A meta-analysis of placebo-controlled studies found that among untreated OSA patients, non-benzodiazepine hypnotics do not change the AHI but are associated with a 6.6-min greater reduction in sleep onset latency and a 24-min greater reduction in wake after sleep onset [37]. In contrast, we have demonstrated that compared to a no-treatment control group, CBTi leads to a 7.5-event·h−1 (20.5% between-group difference) difference in AHI and a 21-min greater reduction in wake after sleep onset in COMISA patients. These improvements occurred without the risk of negative side-effects or long-term dependence associated with sedative hypnotic medications [38]. Furthermore, we recently demonstrated that CBTi decreases insomnia severity in COMISA patients, and increases subsequent acceptance and long-term use of CPAP therapy by 1 h·night−1 [25]. Hence, treatment of comorbid insomnia with CBTi improves insomnia symptoms, reduces the frequency of respiratory events, and increases subsequent acceptance and use of CPAP therapy in OSA patients with comorbid insomnia symptoms.

Although average sleep time appeared to show a 20-min reduction following CBTi compared to a 5-min increase following control, the interaction effect was not statistically significant. Patients who continued to apply sleep restriction techniques post-treatment could potentially reduce total sleep time through reduced time in bed. CBTi also promotes decreased wakefulness and improved perceptions of sleep (less underestimation of sleep), rather than necessarily increased objective sleep time. Furthermore, any small reduction in total sleep time immediately post-treatment often rebounds longer-term follow-up once bedtime restriction is further relaxed.

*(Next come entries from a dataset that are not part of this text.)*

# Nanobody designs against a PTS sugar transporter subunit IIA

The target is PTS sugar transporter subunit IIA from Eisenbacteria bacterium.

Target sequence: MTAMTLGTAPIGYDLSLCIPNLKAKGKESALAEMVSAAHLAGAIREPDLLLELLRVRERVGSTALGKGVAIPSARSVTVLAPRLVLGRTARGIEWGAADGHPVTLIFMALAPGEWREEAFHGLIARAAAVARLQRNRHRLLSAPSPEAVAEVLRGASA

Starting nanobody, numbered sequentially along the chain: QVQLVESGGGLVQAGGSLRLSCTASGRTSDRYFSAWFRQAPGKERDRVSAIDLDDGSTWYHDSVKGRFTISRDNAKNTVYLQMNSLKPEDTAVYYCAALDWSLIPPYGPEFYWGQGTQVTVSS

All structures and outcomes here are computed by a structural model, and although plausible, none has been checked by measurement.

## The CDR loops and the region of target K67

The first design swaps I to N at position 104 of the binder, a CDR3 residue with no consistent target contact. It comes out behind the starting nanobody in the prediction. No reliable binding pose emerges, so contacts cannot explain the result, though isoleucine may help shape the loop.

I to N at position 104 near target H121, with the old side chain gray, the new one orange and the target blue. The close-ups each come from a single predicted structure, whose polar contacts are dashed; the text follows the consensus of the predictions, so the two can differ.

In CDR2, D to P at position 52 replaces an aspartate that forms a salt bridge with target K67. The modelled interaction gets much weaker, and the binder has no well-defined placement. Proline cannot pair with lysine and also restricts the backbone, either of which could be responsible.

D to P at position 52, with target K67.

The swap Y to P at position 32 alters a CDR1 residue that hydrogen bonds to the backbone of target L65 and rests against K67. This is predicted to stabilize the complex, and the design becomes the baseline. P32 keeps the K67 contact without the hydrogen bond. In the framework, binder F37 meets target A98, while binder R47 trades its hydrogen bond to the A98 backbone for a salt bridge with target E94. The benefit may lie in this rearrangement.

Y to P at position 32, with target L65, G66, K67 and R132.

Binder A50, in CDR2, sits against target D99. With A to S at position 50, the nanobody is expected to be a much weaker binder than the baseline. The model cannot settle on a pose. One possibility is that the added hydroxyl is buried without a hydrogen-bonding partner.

Consistent with the current findings that CBTi reduces OSA severity, the presence of bidirectional relationships is supported by previous research that demonstrates that treatment of OSA can improve specific insomnia symptoms [17, 18]. More research is needed to understand potential bidirectional mechanistic pathways underpinning the high comorbidity of insomnia and OSA, and to develop tailored treatment approaches for different COMISA patients [9, 16].

Limitations

As the current study represents a substudy of data drawn from a previous RCT [25], we did not include blood sampling, high density electroencephalography or detailed physiological measures during PSG sleep studies (to measure markers of hyperarousal, respiratory arousal threshold or genioglossus activity). Future studies may consider measuring these and other physiological variables at key points during treatment to better understand the mechanisms by which insomnia and OSA interact.

Secondly, sleep stages were scored according to AASM 2007 criteria [27]. This requires the visual identification of “sleep” EEG for the majority of a 30-s epoch of sleep, and may not capture more subtle and/or more transient features of sleep disturbance in COMISA patients. Future research using more detailed and systematic EEG spectral analysis may be useful to better examine the nature of relationships between EEG disturbances and respiratory events in COMISA patients.

Finally, the current sample included adults with at least moderate insomnia (psychologist diagnosis) and OSA (physician diagnosis, AHI ≥15 events·h−1), and results may not generalise to patients with different levels of insomnia and OSA severity. Therefore, future studies are required to determine the effect of CBTi on AHI in COMISA patients with mild insomnia and/or OSA.

Conclusion

Among COMISA patients, treatment of the insomnia with CBTi led to a 7.5-event·h−1 difference in AHI across sleep stages and postures, compared to a no-treatment control. CBTi also resulted in a greater reduction in the total number and duration of nocturnal awakenings and N1 sleep, but no change in other sleep/wake parameters or sleep architecture compared to control. The effect of CBTi on reduced AHI may be mediated by a reduction in nocturnal awakenings and sleep–wake transitions, or the bedtime restriction component of CBTi, which may increase the respiratory arousal threshold. These data provide further support for the use of CBTi to treat insomnia symptoms in COMISA patients.